Amid the controversy
about whether a man should be nominated for a million dollar Peace Prize after
less than two weeks in his new job – and then win it over people who have been
working against impossible odds for many years – it should be remembered that
other Nobel Prizes do still mean something.
In particular, our sincere and unreserved congratulations to
Professor Elinor Ostrom, the first
woman to win the Nobel Prize for Economics.
Her research has proved that “commons” – assets owned
collectively such as common lands or fisheries – tend to be managed more
efficiently by those who work them than by corporations or by bureaucrats.

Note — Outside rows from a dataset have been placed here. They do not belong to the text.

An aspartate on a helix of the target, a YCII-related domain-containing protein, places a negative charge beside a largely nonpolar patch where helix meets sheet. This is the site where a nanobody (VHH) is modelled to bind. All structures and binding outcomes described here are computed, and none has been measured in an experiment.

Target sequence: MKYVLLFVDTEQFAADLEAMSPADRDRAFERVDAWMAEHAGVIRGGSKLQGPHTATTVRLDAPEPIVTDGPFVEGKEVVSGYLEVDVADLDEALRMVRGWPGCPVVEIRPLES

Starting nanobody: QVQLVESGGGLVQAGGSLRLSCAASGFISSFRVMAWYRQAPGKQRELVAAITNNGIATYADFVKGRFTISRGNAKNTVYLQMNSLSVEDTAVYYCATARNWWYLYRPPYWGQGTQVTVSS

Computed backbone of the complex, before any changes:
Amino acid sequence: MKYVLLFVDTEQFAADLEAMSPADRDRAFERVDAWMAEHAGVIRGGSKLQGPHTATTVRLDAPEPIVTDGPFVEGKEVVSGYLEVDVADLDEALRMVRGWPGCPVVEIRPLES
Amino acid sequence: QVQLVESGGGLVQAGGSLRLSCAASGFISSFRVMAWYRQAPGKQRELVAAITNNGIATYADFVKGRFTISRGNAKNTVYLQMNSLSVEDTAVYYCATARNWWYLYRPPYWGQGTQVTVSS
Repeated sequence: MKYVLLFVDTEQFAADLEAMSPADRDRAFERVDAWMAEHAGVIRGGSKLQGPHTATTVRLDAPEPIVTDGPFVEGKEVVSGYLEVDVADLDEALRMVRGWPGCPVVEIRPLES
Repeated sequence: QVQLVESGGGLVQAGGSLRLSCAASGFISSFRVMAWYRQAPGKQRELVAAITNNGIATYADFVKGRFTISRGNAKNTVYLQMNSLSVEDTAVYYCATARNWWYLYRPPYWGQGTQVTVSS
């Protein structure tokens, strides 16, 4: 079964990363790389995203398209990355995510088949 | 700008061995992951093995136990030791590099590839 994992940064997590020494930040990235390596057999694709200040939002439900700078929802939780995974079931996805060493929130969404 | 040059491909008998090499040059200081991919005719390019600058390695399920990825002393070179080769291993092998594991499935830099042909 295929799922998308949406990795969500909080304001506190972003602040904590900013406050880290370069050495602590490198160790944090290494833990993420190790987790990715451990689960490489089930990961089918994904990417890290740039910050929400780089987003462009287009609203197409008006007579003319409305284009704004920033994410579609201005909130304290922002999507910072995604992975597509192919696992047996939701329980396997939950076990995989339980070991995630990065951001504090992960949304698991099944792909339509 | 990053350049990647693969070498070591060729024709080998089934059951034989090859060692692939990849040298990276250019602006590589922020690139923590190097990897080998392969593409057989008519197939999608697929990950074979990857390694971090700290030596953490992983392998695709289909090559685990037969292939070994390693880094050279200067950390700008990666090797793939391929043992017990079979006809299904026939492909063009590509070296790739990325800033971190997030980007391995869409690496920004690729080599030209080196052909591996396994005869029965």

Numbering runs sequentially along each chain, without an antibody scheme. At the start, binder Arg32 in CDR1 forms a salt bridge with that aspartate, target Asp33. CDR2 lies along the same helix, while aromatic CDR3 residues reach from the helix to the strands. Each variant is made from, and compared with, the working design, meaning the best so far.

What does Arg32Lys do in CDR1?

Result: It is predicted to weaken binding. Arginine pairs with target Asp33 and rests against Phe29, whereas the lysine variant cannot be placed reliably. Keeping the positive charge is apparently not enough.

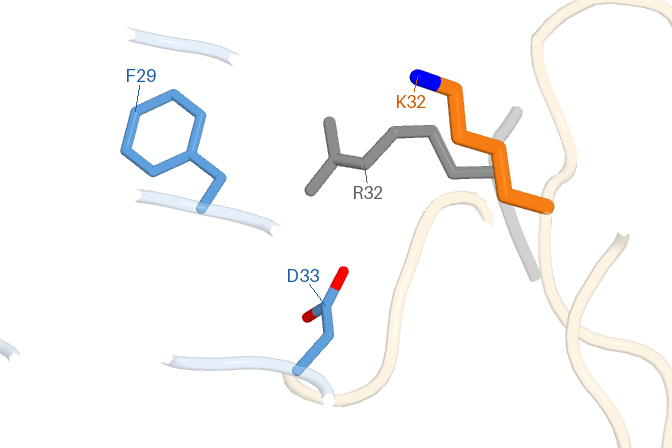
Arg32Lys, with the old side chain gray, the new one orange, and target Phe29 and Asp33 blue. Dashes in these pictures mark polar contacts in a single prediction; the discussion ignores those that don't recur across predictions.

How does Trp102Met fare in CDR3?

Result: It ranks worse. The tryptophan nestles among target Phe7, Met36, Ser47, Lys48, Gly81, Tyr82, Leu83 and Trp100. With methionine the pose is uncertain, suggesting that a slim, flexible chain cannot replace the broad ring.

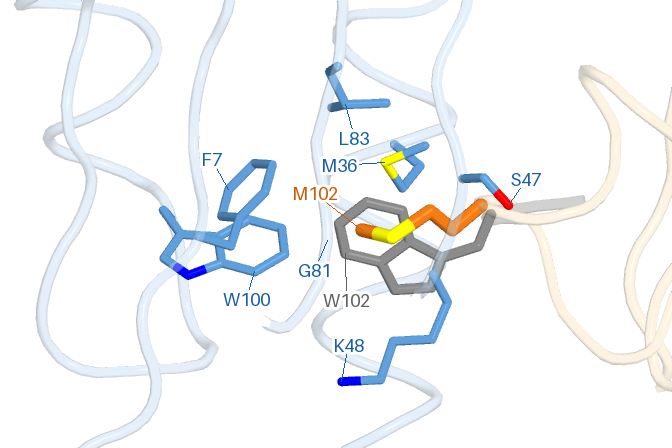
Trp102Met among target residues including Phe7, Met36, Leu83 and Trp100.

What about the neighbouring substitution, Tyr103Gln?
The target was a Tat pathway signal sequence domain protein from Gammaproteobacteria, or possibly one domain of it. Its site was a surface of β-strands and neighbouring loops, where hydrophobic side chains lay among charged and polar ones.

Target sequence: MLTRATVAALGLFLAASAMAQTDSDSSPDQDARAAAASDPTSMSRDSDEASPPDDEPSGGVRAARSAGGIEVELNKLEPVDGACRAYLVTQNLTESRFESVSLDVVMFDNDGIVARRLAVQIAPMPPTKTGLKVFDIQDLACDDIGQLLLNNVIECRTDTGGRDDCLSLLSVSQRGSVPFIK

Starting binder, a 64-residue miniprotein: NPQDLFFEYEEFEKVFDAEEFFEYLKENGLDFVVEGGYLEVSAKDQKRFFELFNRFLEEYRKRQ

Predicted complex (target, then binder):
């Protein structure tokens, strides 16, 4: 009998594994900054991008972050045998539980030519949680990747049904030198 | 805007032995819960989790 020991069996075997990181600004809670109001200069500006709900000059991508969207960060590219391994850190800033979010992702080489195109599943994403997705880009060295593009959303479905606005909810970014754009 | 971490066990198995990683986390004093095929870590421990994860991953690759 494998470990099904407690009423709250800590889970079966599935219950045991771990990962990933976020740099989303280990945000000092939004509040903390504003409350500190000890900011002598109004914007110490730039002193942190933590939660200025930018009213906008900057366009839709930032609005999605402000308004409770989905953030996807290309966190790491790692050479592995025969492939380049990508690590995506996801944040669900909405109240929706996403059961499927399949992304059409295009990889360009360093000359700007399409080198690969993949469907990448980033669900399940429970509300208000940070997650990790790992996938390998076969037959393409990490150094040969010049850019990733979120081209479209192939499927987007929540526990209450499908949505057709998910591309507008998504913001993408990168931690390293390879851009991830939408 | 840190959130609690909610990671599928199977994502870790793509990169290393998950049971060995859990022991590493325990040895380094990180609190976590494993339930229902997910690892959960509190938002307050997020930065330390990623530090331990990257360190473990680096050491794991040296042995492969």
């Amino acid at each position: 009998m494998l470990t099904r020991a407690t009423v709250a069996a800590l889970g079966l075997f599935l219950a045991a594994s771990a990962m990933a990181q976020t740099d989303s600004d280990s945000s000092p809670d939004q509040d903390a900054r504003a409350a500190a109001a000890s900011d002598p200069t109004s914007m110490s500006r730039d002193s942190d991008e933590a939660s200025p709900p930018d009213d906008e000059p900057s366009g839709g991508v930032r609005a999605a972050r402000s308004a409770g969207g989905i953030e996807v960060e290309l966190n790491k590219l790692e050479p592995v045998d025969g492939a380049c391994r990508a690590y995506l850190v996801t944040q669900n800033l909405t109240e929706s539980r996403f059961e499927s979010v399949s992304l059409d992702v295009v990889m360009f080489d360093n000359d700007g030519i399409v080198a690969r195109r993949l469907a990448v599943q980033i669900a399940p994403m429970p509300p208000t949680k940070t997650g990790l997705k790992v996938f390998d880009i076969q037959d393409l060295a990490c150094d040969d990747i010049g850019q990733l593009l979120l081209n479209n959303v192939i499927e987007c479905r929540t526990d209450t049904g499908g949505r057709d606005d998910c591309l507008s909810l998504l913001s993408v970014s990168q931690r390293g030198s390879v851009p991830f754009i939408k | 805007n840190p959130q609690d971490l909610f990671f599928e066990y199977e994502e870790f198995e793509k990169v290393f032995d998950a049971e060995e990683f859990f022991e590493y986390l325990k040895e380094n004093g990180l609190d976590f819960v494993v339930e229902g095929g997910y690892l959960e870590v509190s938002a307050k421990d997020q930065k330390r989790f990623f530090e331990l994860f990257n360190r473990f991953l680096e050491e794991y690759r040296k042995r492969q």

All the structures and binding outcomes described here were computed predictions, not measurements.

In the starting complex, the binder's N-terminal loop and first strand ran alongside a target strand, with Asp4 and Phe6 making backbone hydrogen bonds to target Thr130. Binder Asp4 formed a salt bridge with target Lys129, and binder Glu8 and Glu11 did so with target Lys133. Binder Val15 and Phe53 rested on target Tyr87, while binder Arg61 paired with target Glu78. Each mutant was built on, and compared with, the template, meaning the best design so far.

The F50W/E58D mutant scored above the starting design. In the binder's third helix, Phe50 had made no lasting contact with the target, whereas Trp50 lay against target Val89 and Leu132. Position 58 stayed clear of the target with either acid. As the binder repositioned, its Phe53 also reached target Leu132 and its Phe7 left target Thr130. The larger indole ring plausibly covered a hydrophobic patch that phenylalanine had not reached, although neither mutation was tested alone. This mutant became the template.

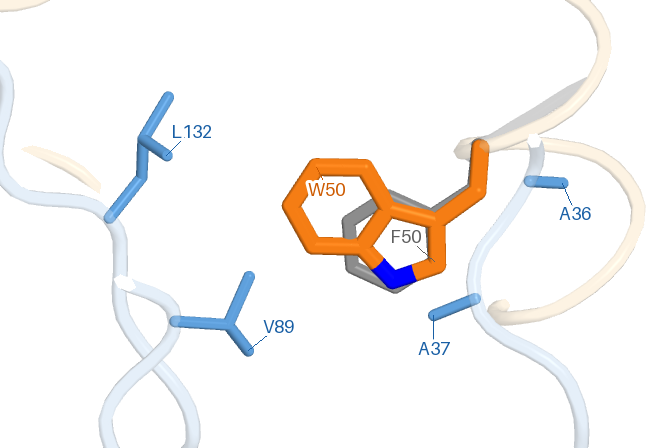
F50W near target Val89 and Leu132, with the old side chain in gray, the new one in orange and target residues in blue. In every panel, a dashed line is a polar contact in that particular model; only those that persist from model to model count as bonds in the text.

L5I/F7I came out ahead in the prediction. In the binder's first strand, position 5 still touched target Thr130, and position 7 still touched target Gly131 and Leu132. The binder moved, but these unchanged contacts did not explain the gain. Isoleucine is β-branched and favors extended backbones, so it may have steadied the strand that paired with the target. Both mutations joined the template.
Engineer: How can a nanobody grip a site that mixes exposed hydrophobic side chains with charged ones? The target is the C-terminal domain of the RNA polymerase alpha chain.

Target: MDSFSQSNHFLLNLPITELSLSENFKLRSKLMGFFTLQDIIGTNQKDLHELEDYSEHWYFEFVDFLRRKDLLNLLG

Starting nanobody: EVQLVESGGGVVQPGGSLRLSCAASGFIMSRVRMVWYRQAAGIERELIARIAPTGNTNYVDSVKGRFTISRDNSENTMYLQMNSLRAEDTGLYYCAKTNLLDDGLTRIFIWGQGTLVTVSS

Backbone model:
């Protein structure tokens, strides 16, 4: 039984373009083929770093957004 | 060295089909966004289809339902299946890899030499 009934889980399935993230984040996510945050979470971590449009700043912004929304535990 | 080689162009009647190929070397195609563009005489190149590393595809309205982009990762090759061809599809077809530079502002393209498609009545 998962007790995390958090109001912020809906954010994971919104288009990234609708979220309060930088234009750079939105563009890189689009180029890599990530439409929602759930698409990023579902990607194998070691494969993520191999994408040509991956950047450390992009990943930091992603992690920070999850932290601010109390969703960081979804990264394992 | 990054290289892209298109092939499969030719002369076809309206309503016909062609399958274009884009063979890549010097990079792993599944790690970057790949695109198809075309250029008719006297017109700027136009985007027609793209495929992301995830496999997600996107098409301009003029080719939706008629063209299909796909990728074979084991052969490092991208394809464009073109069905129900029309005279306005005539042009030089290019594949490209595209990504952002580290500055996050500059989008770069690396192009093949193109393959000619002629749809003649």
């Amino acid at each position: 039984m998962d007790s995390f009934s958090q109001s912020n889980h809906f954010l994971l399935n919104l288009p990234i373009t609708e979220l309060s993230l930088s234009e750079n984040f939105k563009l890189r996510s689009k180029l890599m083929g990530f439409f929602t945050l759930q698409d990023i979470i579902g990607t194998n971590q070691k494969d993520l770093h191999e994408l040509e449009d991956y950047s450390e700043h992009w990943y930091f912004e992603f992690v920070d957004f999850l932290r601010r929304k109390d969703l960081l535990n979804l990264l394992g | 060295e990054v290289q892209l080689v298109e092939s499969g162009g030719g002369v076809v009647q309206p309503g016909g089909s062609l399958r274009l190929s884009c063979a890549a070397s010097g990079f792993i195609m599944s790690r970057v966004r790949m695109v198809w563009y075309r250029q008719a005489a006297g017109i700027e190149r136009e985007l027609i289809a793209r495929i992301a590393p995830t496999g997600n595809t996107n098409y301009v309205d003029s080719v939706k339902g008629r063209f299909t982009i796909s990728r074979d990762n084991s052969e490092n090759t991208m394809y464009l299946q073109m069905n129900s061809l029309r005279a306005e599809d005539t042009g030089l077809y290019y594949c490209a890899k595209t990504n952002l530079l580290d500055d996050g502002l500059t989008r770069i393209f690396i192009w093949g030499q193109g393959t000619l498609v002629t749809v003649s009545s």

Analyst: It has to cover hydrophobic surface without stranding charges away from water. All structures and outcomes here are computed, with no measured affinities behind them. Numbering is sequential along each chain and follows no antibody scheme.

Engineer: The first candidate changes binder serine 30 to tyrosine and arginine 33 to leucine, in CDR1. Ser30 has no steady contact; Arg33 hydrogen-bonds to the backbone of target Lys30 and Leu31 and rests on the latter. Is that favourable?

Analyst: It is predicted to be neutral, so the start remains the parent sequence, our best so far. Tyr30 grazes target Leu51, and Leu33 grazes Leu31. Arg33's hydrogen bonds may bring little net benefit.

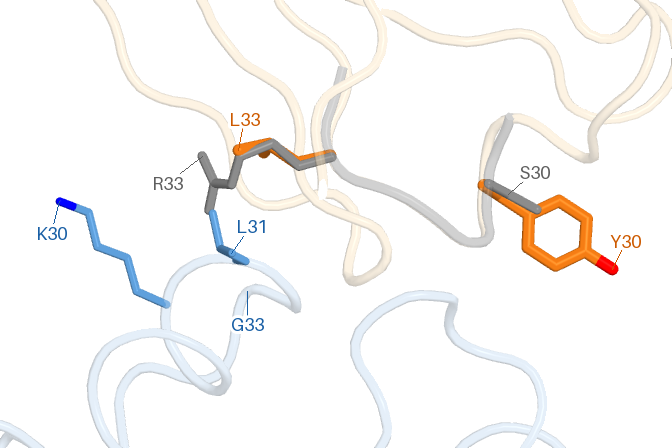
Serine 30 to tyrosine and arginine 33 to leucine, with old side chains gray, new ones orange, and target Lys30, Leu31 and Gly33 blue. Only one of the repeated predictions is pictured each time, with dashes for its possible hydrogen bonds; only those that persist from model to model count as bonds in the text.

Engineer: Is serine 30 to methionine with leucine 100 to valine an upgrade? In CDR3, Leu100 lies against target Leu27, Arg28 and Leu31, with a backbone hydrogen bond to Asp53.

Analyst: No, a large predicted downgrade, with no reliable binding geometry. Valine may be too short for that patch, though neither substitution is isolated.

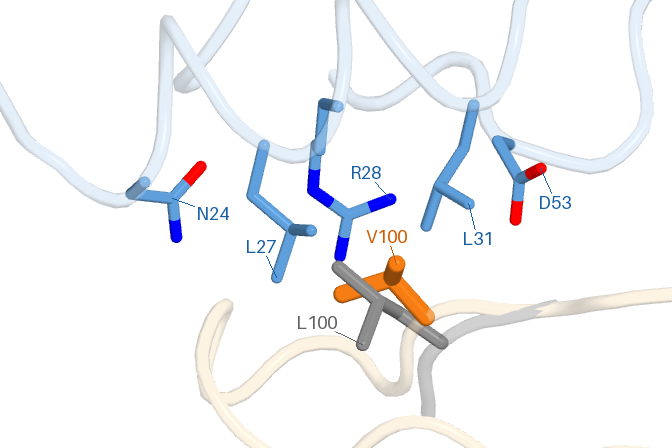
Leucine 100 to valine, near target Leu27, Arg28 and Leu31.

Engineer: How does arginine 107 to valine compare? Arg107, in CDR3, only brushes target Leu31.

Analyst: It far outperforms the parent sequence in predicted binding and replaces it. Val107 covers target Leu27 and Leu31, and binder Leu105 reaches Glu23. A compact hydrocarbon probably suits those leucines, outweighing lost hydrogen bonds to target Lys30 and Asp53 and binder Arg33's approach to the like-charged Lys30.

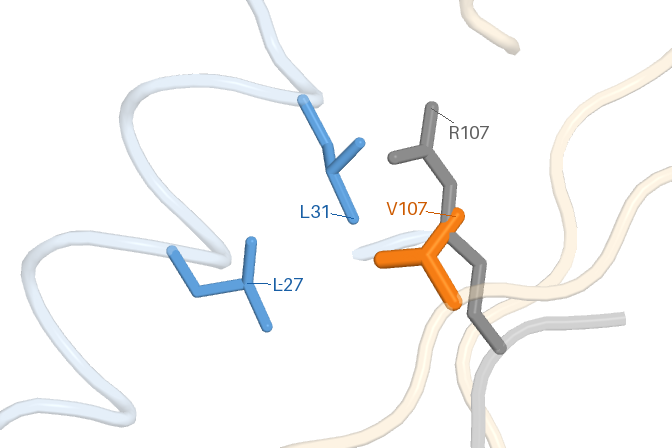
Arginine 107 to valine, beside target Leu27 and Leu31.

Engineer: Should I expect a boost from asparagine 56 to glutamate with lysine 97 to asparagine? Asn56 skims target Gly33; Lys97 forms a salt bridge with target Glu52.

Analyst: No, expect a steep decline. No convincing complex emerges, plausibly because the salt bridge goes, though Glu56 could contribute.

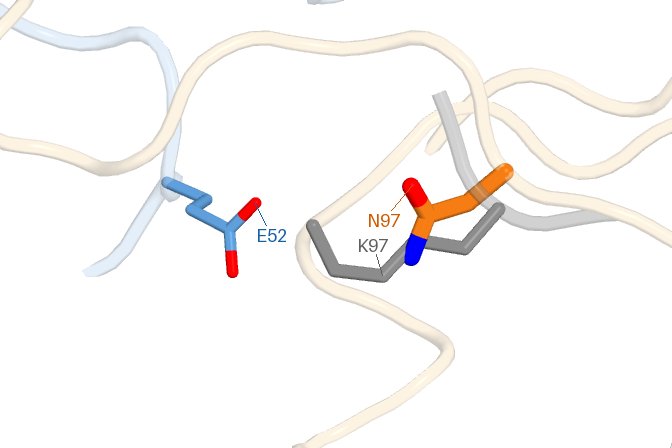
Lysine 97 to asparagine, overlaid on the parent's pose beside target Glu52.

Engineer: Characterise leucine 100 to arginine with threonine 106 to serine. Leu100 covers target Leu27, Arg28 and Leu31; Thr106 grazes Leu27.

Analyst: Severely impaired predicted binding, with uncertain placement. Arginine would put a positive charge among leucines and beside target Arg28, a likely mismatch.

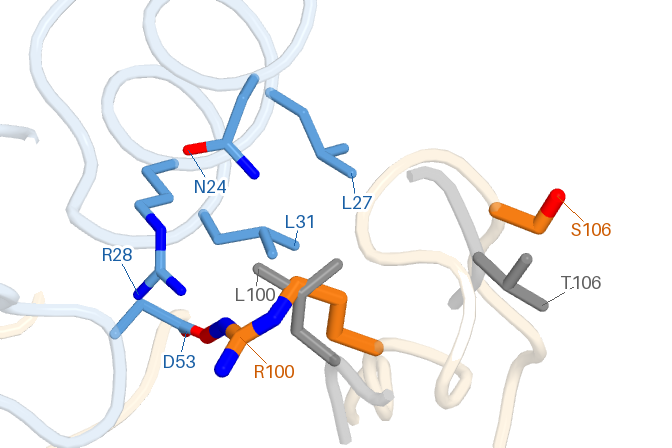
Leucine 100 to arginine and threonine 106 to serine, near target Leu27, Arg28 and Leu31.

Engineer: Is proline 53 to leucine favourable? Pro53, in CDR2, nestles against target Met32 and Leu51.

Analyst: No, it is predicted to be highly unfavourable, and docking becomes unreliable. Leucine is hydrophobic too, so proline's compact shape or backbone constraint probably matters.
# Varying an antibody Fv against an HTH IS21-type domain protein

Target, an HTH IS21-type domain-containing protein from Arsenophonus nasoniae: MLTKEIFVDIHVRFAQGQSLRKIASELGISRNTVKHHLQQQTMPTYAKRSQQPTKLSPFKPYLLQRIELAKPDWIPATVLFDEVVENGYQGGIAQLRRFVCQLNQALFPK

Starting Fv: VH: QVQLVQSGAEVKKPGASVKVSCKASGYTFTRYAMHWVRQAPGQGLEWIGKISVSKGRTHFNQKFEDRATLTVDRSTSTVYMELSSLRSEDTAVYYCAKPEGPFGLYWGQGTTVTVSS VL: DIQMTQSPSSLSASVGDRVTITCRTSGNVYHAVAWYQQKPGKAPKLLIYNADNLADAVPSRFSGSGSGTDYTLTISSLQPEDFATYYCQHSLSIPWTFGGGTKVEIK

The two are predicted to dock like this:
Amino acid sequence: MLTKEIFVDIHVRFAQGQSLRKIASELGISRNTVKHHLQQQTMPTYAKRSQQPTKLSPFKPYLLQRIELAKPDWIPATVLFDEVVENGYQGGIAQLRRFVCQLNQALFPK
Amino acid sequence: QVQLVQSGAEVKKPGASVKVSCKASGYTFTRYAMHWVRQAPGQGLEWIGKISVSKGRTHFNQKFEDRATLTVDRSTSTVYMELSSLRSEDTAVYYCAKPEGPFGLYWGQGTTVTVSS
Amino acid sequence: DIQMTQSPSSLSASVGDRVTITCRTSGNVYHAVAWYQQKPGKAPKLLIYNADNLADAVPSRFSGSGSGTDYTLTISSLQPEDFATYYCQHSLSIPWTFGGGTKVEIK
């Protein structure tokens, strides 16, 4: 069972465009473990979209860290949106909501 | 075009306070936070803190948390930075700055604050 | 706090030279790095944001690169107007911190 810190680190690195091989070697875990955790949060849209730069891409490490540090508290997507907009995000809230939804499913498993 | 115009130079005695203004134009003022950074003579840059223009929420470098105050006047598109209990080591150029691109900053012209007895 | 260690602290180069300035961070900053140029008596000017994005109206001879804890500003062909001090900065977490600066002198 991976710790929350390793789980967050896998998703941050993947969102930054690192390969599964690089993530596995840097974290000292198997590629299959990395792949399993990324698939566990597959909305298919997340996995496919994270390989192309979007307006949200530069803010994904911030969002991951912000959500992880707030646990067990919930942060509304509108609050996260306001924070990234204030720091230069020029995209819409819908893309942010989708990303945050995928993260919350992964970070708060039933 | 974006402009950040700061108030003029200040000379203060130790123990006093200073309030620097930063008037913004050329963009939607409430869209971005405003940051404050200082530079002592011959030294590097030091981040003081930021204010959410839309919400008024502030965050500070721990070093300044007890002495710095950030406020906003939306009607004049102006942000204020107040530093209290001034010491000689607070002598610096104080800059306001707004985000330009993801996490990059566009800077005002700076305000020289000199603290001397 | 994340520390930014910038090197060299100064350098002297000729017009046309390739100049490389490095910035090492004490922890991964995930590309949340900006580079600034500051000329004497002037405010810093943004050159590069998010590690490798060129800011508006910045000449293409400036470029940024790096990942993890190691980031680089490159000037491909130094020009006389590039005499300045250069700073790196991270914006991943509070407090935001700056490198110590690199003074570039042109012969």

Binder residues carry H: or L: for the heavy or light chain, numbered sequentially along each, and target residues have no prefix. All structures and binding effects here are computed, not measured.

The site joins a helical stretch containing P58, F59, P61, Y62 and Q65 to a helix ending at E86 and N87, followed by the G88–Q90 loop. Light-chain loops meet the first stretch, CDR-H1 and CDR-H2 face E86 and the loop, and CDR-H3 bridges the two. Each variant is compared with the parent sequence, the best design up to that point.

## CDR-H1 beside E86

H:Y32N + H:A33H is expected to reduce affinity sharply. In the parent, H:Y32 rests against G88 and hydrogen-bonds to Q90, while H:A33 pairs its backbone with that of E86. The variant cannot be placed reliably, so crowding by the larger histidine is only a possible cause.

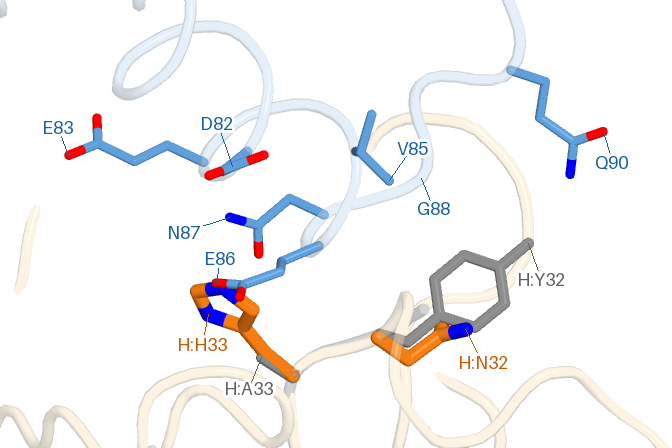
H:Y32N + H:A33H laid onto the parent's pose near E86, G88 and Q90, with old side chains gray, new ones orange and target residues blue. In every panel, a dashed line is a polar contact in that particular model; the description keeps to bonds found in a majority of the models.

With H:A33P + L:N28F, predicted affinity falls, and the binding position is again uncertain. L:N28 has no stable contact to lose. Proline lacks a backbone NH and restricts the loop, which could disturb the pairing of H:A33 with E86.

One might think this conclusion was fairly obvious – we could
have told her that!
One might also think that it endorses “communism” over free
markets.
Not at all. On the contrary, her research is yet another
illustration of the great truth that was also the main reason why free market
“capitalism” triumphed over Soviet-model “communism” in the Cold War:
Resources are always
managed most efficiently when those who must make the decisions must bear the
consequences.
This great truth also has an application to the management
of individual businesses:
The way to get most out of your employees is to arrange
things so that those who make decisions have a personal stake in any success or
failure that results from those decisions.
If you apply this principle and it works, feel free to write
to the Royal Swedish Academy of Sciences, Box 50005, Stockholm, and mention our
names. It is a long shot but Nobels have been awarded for less.